林西西眯起眼睛看了看来人。
扁平脸,小鼻子小眼睛。
好像是云浮服装厂的一个裁剪师傅。
“杨三儿,出了啥事你慢慢说,不要急,越急越说不清楚。”林西西给杨三拉了一张凳子过来。
杨三坐下之后,雷虎又端来了一盅晾温了的水。
他咕嘟咕嘟喝了小半盅子之后,神情平复了许多。
“厂长的小女儿来喜不见了。
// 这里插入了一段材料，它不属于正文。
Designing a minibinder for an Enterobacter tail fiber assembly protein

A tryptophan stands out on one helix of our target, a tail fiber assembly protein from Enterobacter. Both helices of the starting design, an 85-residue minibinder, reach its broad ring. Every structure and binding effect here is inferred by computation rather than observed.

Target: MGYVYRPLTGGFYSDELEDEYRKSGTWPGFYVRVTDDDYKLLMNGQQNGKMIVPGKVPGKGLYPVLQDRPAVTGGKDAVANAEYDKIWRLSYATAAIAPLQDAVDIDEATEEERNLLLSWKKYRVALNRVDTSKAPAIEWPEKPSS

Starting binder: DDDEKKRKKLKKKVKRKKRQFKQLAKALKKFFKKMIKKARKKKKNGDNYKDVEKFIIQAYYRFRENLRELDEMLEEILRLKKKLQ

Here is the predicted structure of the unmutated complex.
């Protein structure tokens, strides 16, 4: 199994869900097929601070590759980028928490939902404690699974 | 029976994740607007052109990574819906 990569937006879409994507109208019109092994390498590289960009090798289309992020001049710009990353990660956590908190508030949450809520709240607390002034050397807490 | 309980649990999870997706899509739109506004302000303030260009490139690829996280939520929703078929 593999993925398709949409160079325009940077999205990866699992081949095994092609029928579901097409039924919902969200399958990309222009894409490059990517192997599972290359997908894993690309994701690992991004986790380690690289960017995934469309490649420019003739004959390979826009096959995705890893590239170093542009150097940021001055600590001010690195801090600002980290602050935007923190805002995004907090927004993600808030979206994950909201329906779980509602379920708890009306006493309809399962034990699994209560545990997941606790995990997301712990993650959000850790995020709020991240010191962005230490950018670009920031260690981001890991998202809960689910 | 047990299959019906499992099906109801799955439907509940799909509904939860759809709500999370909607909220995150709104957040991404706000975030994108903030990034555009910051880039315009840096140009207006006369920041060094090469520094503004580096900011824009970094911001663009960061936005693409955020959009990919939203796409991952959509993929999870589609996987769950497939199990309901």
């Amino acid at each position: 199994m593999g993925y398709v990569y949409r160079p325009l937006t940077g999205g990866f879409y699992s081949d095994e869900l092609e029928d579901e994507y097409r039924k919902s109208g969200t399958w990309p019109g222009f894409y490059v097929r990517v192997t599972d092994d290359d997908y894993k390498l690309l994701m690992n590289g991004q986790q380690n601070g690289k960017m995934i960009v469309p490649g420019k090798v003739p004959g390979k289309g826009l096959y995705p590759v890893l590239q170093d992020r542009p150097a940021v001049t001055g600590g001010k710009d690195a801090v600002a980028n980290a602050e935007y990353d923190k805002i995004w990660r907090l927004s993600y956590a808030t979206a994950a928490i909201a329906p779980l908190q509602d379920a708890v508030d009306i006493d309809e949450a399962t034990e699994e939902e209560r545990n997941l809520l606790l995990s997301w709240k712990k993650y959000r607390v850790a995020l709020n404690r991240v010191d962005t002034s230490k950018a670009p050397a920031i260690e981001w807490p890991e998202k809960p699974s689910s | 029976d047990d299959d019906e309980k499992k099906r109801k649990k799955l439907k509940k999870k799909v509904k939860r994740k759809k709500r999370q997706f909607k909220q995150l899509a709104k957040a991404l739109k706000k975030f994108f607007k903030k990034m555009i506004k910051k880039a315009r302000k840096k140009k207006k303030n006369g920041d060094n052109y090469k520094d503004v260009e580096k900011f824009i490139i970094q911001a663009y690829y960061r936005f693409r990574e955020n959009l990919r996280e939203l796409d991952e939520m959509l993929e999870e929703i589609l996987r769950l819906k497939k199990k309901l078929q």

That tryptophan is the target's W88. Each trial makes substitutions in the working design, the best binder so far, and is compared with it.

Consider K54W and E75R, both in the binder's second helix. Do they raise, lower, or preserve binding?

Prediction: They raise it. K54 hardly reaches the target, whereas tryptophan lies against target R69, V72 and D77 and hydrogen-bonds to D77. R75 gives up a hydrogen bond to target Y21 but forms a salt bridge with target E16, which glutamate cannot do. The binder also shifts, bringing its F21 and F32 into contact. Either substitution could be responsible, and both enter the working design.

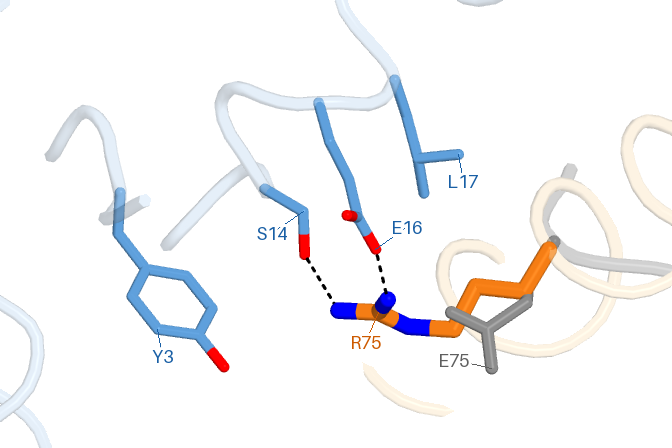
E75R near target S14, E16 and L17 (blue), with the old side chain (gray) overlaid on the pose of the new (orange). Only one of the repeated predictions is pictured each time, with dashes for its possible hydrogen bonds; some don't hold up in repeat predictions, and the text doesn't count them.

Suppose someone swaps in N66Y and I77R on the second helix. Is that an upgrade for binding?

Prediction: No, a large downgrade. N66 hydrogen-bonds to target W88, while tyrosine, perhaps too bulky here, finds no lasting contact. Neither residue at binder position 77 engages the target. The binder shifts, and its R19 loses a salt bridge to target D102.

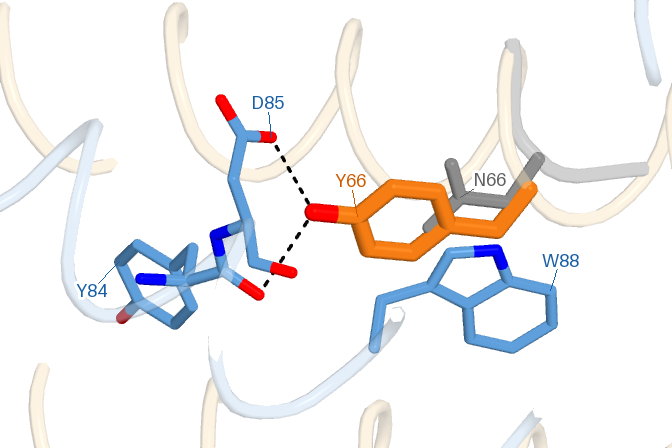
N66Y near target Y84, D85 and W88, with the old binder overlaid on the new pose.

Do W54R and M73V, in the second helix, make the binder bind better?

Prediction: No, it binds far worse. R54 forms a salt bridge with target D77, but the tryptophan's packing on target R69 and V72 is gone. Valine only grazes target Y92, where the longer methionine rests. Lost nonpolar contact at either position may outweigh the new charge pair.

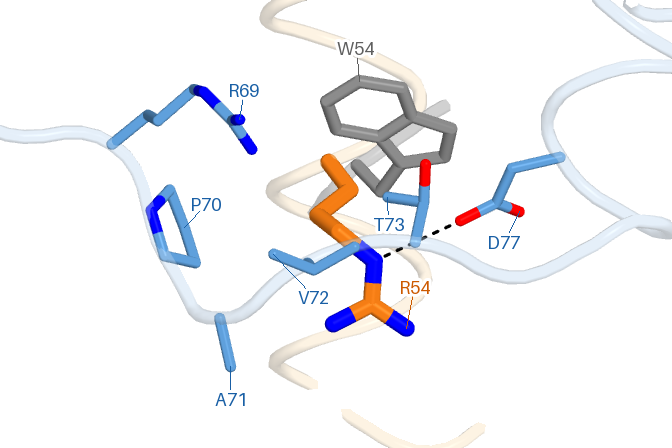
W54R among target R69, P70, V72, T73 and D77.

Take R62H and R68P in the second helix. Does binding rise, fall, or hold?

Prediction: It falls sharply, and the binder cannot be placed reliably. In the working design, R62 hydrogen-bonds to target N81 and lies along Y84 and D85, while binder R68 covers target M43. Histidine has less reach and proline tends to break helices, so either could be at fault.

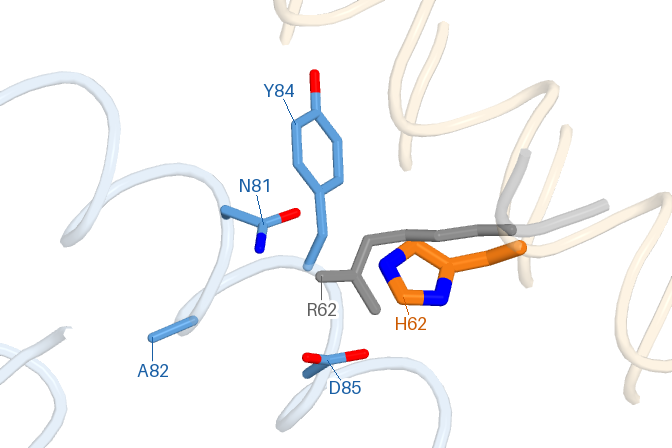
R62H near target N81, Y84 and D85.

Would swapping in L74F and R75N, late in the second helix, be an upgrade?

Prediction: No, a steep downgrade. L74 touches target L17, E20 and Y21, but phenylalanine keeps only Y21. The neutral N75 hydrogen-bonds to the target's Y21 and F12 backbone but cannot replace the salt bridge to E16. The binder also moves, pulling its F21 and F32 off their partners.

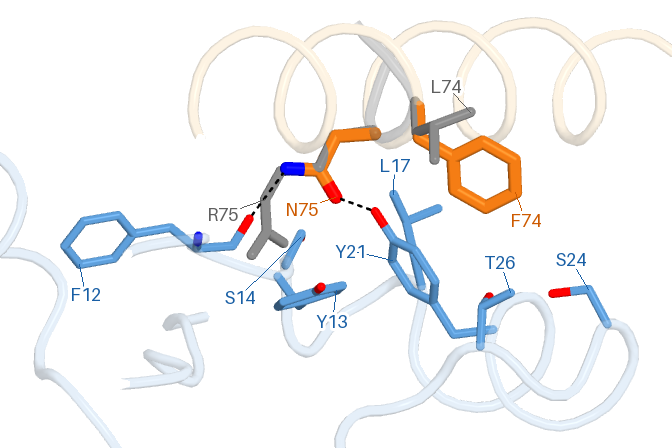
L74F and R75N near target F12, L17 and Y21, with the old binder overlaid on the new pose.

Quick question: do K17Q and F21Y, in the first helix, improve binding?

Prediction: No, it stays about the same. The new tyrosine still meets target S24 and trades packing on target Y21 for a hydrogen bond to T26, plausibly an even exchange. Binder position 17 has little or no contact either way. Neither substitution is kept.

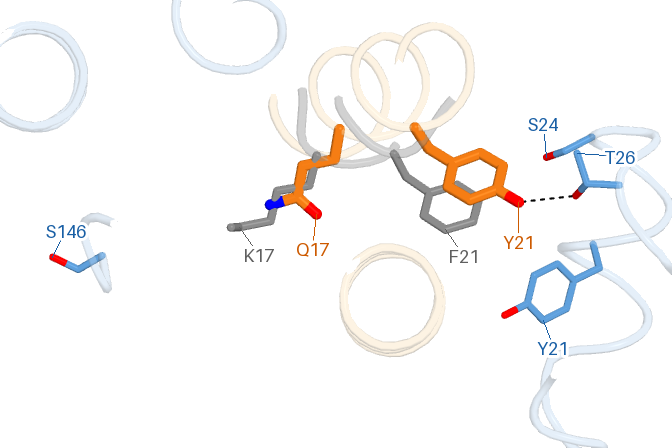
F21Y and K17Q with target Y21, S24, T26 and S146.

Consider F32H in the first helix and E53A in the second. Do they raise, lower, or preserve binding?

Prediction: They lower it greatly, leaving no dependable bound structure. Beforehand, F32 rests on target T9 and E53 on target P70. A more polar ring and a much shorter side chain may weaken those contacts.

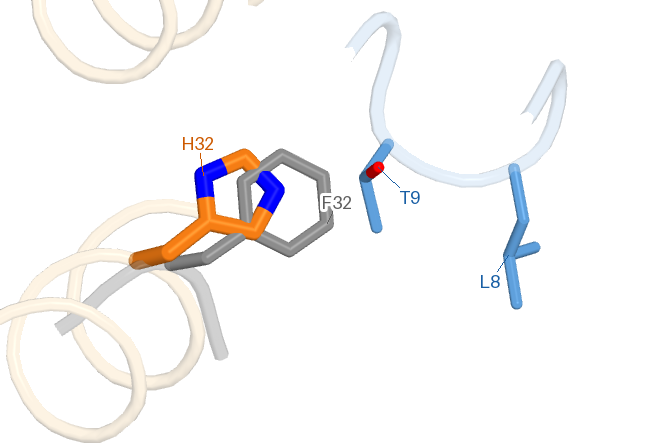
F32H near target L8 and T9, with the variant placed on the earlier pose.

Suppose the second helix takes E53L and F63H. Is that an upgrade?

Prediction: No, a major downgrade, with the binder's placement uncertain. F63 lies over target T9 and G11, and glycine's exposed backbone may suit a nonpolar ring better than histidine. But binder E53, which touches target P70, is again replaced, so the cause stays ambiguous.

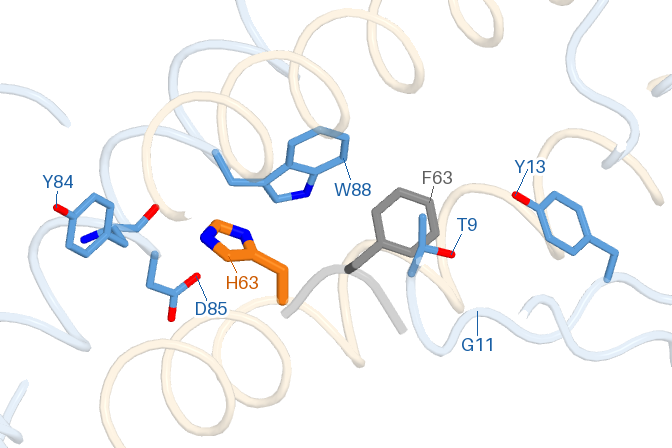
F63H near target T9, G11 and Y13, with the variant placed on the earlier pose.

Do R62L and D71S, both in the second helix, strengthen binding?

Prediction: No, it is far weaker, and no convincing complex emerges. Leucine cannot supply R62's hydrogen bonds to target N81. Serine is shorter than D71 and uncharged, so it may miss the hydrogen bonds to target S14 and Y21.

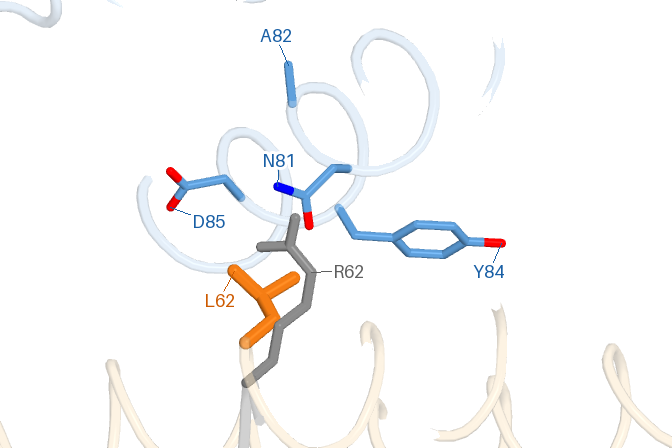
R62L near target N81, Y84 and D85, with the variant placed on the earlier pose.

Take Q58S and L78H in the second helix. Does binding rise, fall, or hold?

”
人不见了,这可真是大事了。
林西西眉头一皱,立马问杨三:“那组织厂里的人出去找没?”
“附近都找了,没人。”杨三说完,眼睛一眨一眨的,想说什么又不敢说的样子。
“有啥话就直说,别拐三拐四的。”林西西道。
杨三这才道:“开始大家都以为来喜是被坏人盯上了,大喜还哭了一场,说是不是紫荆的人来报复来了。
可后头守仓库的光头强哥急吼吼地跑了出来,说仓库那边也出事了。
我们过去一看,发现仓库里的衣服都被人拿剪子剪坏了。
那把剪子,是来喜的。
来喜当时剪得累了,就睡在一堆衣服后头。
我们听到动静过去时,惊动了她,她才翻窗户跑了。
我们问她为什么要剪坏厂里的衣服,她说这厂是她爸骆云浮的,她爸没回来,她妈就被你骗了把厂盘给了你。
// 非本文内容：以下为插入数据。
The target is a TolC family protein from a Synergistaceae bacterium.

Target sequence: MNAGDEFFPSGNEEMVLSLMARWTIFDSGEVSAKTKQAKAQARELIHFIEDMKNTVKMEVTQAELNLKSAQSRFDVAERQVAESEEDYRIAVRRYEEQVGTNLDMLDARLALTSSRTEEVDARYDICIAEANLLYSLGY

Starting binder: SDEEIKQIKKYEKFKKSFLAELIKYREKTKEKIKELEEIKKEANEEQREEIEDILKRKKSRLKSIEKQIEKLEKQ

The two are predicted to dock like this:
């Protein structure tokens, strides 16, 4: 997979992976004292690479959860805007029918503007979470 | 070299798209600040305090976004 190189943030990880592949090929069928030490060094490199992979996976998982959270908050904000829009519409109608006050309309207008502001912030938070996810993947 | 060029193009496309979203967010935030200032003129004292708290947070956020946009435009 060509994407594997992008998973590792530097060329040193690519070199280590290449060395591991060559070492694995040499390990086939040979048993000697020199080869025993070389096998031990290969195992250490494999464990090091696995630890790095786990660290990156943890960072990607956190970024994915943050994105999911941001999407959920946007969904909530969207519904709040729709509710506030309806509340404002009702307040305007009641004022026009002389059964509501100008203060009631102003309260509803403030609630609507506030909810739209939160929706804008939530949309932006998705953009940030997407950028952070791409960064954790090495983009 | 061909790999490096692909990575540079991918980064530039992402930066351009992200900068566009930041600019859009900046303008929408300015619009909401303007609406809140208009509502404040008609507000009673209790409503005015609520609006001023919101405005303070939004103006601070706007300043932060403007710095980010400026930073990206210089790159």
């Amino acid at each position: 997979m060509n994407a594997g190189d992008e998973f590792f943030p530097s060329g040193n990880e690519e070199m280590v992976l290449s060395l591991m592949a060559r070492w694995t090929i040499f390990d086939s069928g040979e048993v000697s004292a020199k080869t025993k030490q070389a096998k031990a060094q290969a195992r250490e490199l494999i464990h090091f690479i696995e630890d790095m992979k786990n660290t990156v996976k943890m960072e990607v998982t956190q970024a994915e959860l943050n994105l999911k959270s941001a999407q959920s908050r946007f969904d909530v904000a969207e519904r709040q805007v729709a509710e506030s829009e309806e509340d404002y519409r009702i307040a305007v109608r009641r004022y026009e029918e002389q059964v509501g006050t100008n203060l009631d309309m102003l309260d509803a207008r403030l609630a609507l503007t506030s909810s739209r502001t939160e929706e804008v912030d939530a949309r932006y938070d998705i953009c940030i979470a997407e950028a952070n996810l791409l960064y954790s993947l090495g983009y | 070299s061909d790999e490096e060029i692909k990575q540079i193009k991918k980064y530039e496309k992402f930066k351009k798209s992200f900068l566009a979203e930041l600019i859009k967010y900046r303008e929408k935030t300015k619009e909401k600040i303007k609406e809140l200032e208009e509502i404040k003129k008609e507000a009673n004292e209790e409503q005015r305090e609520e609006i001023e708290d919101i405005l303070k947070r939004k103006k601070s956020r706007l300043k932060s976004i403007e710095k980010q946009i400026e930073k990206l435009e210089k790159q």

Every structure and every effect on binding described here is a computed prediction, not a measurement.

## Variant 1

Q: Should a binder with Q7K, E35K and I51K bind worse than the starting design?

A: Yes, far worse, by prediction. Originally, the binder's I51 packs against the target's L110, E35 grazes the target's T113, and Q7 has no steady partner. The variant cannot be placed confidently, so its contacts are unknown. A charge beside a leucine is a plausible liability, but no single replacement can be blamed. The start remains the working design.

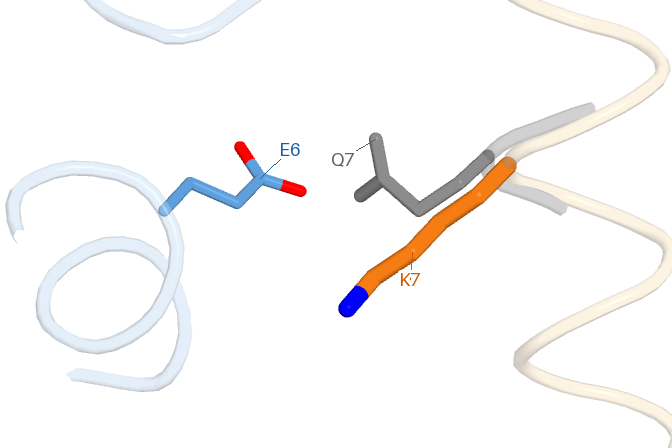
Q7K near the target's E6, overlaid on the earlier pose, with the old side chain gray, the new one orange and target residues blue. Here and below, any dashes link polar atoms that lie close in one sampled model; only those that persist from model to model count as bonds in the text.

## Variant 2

她说你跟那些小混混肯定是一伙的,不然,哪有人敢孤身闯龙潭虎穴救一群陌生人的啊。
你肯定一早就盯上了她爸的服装厂。
你谋的就是这个厂。
她说咱们全都瞎了眼,看不清你是个披着人皮的狼。
大喜都被她骂哭了,一遍一遍劝她,她也不听。
还把刀架在自己脖子上说要去找她爸。
我们怕出人命,雷副厂长也出去了,我们不敢留她,只能让她走。
本来说后头偷偷跟一人好知道她去哪儿的,结果她往那种脏地方跑,跟她那个又是个年轻的女同志,脸皮子薄,一看到街口有人拉人进去说玩玩儿就吓住了。
再一转头,就不知道来喜跑哪儿去了。
所以,所以来喜就不见了。
后来,后来,大喜来喜妈被人发现绑在床底下,嘴里还塞了个臭袜子。
来喜,来喜把你给雷副厂长的五百块钱,就是准备给我们这批工人发这月工资的钱也给偷走了。”hΤTpS://WWω.sndswx.com/
杨三说完,眼都不敢抬。
林西西怔了怔。
来喜,十三岁。
她那天晚上如果不坚持去云浮服装厂,她不被玩死也会被玩残。
可十三岁的孩子,真的叛逆。
好多事她看不清,却会钻牛角尖。
她对骆云浮有着深厚的孺慕之情,她可能觉得她这番偷钱剪衣服的举动,是在捍卫她爸爸。
大人们觉得她是一个孩子,她那天又受了惊吓,难免对她不设防。
这就给了她空子钻。
谁也没想到,一个十三岁的孩子破坏力这样惊人。
“衣服剪烂了多少?”林西西叹息着问杨三。
杨三低着头,“还,还没查数。反正,反正,剪烂了很多。没剪的,她都给泼上了尿,也,也基本没用了。”
林西西唉了一声,扶住了自己额头。
这次损失可惨重了。
就在这时,门外啪嗒一声,雷宁推门而入。
他白着一张脸,眼里满是内疚。
“西西,是我没看好厂子。”
林西西有些头痛,却要装作若无其事的样子,着实有些憋屈。
可她不得不这样做。
雷宁是个责任心和自尊心都极强的男人。
这明明是来喜的错,他却要往自己身上背。
要真让他背自己个身上了,他怕是会把自己怄死去。
“算了,衣服损了就损了吧,反正那批衣服的款式我也不大看得上。
来喜犯了错,虽然她是个孩子,可是孩子犯错也得让她明白事,不是因为她是孩子就可以一切免责的。
五百块钱必须追回来。
衣服是她剪坏的,按成本价加上人工价登记在册。
从日后大喜妈的分成比例里进行扣除。
来喜找回来后,能教得好就教,教不好就让她远离厂子,不再给她可以破坏厂里财物的机会。”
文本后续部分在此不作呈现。